Given records START
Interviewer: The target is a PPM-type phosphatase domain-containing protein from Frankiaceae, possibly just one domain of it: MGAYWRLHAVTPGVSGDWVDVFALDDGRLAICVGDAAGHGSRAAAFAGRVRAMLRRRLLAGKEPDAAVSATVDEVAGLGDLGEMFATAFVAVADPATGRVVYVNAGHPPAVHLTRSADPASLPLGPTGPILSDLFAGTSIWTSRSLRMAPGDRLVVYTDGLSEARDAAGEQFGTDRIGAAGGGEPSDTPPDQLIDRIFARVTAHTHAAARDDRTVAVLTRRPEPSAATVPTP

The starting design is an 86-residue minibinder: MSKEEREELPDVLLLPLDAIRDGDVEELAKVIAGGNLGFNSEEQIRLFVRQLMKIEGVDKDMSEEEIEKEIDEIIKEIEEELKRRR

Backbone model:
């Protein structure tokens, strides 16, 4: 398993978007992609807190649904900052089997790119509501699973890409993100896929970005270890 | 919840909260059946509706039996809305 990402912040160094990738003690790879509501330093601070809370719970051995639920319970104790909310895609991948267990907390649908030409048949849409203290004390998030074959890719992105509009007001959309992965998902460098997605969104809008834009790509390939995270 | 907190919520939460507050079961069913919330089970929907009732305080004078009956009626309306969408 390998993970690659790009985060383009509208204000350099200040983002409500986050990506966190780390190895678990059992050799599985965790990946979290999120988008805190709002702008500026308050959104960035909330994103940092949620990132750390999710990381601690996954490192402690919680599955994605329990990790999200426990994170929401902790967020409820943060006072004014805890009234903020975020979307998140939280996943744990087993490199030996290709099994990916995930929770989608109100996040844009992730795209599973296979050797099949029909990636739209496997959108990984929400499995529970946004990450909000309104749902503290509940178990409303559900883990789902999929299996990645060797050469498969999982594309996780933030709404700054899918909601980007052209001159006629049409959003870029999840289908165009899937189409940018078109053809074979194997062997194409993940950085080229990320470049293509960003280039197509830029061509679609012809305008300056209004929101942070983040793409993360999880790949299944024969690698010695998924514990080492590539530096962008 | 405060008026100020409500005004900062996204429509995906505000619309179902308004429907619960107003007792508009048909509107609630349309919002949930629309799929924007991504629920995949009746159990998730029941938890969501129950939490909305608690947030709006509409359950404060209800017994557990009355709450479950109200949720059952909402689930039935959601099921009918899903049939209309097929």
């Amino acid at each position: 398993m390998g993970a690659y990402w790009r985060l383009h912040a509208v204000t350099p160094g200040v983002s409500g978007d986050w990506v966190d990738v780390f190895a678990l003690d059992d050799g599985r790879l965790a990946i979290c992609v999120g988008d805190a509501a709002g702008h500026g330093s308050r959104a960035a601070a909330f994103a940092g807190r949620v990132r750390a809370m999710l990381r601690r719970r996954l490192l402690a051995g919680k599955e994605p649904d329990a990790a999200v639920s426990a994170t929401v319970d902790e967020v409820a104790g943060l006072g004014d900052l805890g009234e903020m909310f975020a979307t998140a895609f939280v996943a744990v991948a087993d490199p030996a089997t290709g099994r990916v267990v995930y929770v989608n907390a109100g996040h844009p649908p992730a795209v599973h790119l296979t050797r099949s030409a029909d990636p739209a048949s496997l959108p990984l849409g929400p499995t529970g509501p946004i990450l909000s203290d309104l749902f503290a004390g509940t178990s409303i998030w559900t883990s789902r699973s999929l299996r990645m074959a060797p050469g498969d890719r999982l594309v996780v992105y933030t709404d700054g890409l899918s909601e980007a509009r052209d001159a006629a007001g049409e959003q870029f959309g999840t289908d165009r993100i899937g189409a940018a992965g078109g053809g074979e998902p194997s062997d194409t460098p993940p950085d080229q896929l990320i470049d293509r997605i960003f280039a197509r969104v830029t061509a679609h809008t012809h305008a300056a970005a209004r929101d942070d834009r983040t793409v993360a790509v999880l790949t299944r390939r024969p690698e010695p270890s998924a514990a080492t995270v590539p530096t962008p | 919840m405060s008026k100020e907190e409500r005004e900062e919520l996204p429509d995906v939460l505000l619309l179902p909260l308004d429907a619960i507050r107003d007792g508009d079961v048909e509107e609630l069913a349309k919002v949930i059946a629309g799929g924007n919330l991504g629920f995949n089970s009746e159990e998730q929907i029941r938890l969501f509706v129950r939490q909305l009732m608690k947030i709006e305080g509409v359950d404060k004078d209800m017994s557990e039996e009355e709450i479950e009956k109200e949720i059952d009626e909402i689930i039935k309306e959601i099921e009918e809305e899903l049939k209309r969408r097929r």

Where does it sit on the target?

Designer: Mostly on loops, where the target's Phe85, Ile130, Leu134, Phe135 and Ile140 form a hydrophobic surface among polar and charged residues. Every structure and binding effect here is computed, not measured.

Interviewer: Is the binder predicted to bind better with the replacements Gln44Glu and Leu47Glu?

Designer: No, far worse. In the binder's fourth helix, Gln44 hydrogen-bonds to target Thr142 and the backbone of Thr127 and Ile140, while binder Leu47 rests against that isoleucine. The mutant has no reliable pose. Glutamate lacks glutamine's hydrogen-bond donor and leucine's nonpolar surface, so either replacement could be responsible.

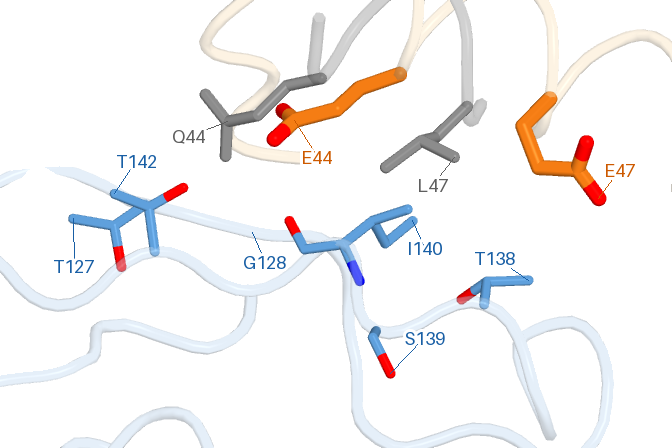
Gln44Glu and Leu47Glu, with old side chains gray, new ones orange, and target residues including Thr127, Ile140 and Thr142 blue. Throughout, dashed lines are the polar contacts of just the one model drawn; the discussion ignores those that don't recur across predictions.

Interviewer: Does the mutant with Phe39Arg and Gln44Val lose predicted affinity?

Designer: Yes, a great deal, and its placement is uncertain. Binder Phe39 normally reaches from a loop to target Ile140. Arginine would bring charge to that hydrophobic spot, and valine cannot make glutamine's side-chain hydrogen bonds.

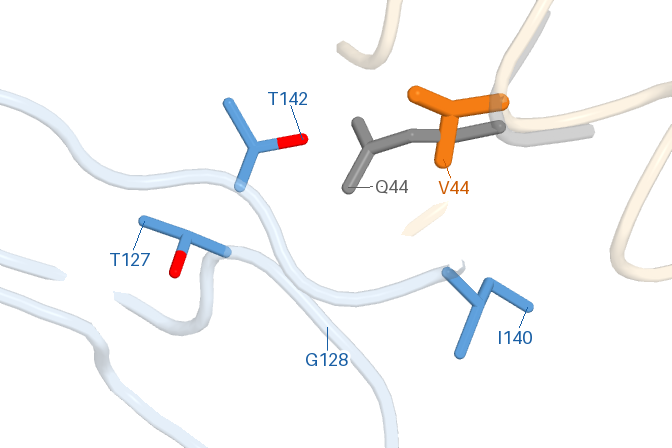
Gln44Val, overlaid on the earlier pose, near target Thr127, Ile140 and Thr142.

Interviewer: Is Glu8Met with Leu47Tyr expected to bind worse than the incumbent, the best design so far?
Given records END
Given records START
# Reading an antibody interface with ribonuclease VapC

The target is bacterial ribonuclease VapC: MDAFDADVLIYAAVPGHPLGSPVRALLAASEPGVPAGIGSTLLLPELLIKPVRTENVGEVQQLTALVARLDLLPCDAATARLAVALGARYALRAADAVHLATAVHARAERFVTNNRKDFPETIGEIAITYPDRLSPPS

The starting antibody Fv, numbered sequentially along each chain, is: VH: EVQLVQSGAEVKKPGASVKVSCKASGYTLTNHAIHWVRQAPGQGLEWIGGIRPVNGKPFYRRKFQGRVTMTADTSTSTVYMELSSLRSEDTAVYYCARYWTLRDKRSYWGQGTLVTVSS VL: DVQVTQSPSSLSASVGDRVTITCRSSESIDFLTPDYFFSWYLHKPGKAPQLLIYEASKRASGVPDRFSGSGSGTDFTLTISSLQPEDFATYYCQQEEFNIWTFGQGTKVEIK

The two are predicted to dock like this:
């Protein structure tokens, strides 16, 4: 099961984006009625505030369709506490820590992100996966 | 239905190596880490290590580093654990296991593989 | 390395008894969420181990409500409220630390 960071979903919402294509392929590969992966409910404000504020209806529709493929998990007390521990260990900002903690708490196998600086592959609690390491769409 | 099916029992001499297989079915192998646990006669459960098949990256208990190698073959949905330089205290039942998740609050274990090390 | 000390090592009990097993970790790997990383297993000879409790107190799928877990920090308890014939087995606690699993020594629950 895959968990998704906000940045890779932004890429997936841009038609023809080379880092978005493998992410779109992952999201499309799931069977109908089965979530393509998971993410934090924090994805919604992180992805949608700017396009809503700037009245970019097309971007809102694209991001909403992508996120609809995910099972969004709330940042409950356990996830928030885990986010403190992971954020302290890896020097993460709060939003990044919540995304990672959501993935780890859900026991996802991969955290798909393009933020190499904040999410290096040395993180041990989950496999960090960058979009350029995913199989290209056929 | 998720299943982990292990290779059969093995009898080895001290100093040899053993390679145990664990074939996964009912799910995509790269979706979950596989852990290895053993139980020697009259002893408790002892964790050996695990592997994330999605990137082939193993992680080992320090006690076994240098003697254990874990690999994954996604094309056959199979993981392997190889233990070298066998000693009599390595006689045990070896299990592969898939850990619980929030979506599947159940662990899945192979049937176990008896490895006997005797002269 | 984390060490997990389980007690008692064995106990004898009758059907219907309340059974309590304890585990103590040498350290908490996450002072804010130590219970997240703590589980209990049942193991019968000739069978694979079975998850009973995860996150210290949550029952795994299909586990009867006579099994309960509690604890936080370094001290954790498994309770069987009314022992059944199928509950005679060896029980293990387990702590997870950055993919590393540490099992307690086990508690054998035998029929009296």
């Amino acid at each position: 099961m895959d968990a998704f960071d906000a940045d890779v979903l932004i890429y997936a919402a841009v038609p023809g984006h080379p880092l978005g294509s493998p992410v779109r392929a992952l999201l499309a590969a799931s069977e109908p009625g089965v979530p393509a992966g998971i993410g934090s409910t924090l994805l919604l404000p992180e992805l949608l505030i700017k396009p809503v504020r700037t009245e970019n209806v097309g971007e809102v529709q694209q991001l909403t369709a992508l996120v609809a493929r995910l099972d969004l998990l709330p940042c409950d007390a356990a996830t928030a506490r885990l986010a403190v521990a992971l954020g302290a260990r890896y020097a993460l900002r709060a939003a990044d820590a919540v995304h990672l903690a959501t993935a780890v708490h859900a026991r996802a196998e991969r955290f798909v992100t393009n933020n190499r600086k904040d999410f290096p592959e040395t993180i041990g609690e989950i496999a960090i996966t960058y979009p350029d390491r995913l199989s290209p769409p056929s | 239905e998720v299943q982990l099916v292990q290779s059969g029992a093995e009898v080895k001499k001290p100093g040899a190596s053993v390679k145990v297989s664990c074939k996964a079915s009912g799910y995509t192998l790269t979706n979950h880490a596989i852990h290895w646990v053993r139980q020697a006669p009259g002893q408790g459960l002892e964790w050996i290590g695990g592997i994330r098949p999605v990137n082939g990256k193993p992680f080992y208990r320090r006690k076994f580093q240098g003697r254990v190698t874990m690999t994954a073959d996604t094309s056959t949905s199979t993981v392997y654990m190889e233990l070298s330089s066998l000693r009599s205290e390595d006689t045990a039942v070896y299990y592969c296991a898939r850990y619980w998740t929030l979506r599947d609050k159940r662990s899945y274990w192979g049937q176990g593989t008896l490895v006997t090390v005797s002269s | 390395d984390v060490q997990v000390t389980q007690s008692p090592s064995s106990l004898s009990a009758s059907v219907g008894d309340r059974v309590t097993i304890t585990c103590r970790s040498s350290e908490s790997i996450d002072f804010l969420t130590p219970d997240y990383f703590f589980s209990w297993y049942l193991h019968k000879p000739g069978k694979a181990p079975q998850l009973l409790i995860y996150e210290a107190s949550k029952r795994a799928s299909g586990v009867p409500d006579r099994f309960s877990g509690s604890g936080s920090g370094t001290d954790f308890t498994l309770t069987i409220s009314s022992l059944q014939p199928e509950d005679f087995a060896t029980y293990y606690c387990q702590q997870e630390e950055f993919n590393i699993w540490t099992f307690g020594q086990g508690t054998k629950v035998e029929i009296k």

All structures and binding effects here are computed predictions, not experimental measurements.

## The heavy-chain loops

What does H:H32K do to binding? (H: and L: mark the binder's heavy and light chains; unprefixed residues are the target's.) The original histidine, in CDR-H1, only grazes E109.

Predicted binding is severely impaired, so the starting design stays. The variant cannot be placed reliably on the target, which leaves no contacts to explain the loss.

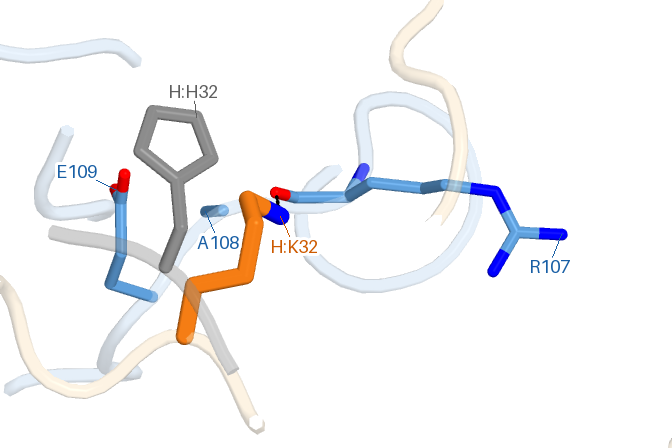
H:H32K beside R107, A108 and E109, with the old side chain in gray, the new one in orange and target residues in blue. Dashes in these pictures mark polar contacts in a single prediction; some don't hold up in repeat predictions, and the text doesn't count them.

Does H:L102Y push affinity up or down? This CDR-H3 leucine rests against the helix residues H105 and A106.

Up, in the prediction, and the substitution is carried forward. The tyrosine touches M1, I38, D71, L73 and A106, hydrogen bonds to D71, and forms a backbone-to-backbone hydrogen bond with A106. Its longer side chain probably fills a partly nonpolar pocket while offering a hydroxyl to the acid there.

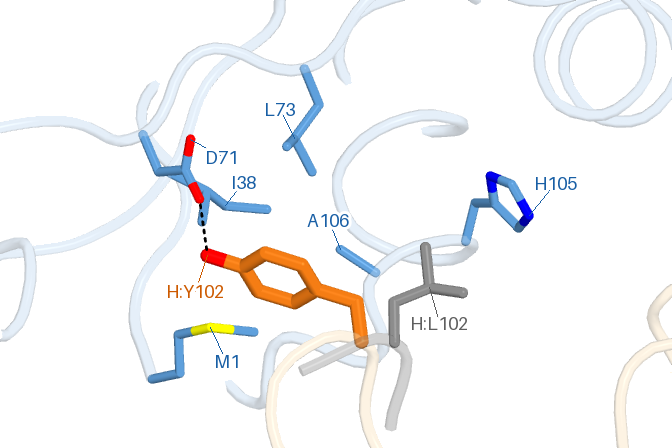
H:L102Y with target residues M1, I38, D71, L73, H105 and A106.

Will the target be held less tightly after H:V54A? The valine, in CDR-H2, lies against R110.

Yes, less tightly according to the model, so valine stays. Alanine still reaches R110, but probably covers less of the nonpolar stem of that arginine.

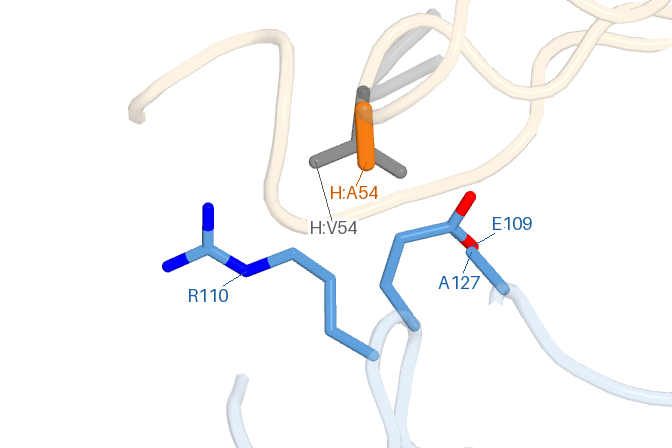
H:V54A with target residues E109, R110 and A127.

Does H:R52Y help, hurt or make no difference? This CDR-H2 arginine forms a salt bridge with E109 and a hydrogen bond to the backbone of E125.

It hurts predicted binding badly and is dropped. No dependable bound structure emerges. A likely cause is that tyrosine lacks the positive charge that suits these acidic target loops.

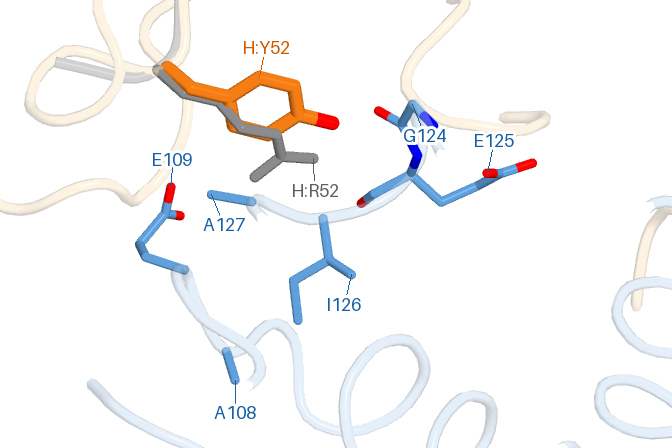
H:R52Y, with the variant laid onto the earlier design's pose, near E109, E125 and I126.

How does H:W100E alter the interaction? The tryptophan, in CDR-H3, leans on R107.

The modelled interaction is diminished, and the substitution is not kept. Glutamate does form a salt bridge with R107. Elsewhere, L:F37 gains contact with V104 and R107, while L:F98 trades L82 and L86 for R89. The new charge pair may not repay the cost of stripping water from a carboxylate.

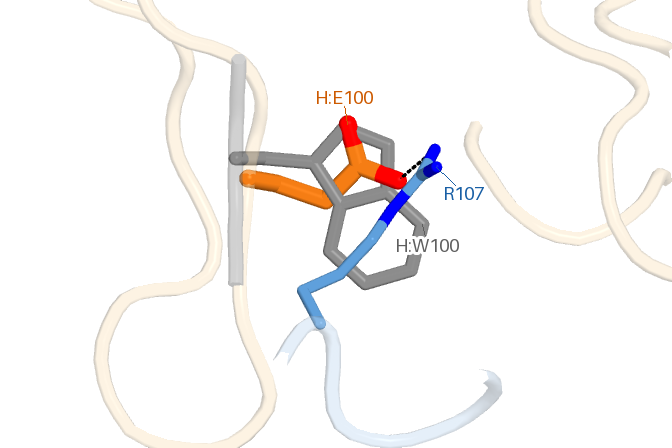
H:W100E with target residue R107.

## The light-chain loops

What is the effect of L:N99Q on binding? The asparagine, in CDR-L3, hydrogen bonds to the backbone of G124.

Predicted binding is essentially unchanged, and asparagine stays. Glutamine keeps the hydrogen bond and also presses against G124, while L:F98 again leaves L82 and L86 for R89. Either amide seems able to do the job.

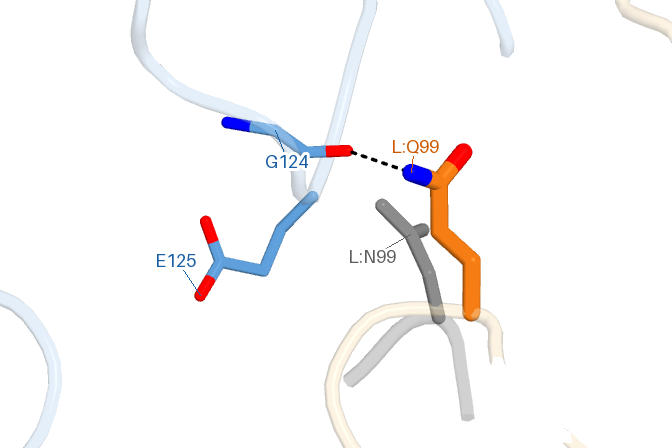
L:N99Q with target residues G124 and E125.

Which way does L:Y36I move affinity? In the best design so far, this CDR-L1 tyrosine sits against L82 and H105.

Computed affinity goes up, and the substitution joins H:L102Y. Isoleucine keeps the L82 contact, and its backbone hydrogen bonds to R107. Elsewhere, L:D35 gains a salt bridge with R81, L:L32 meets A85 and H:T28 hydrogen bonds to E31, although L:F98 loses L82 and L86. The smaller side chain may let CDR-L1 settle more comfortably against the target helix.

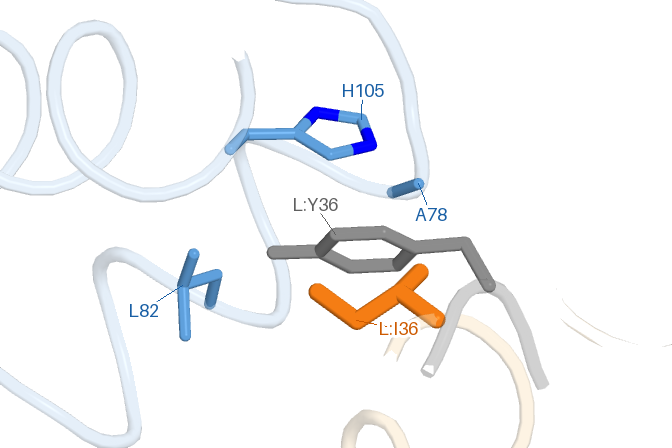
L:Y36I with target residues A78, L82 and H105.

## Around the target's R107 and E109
Given records END
## Exercise brief
Every line above from the line with "H:V54A with target" to the line with "Does H:R52Y help, hurt", inclusive, must be returned exactly; no other line belongs in the reply.

## Solution to the problem
H:V54A with target residues E109, R110 and A127.

Does H:R52Y help, hurt or make no difference? This CDR-H2 arginine forms a salt bridge with E109 and a hydrogen bond to the backbone of E125.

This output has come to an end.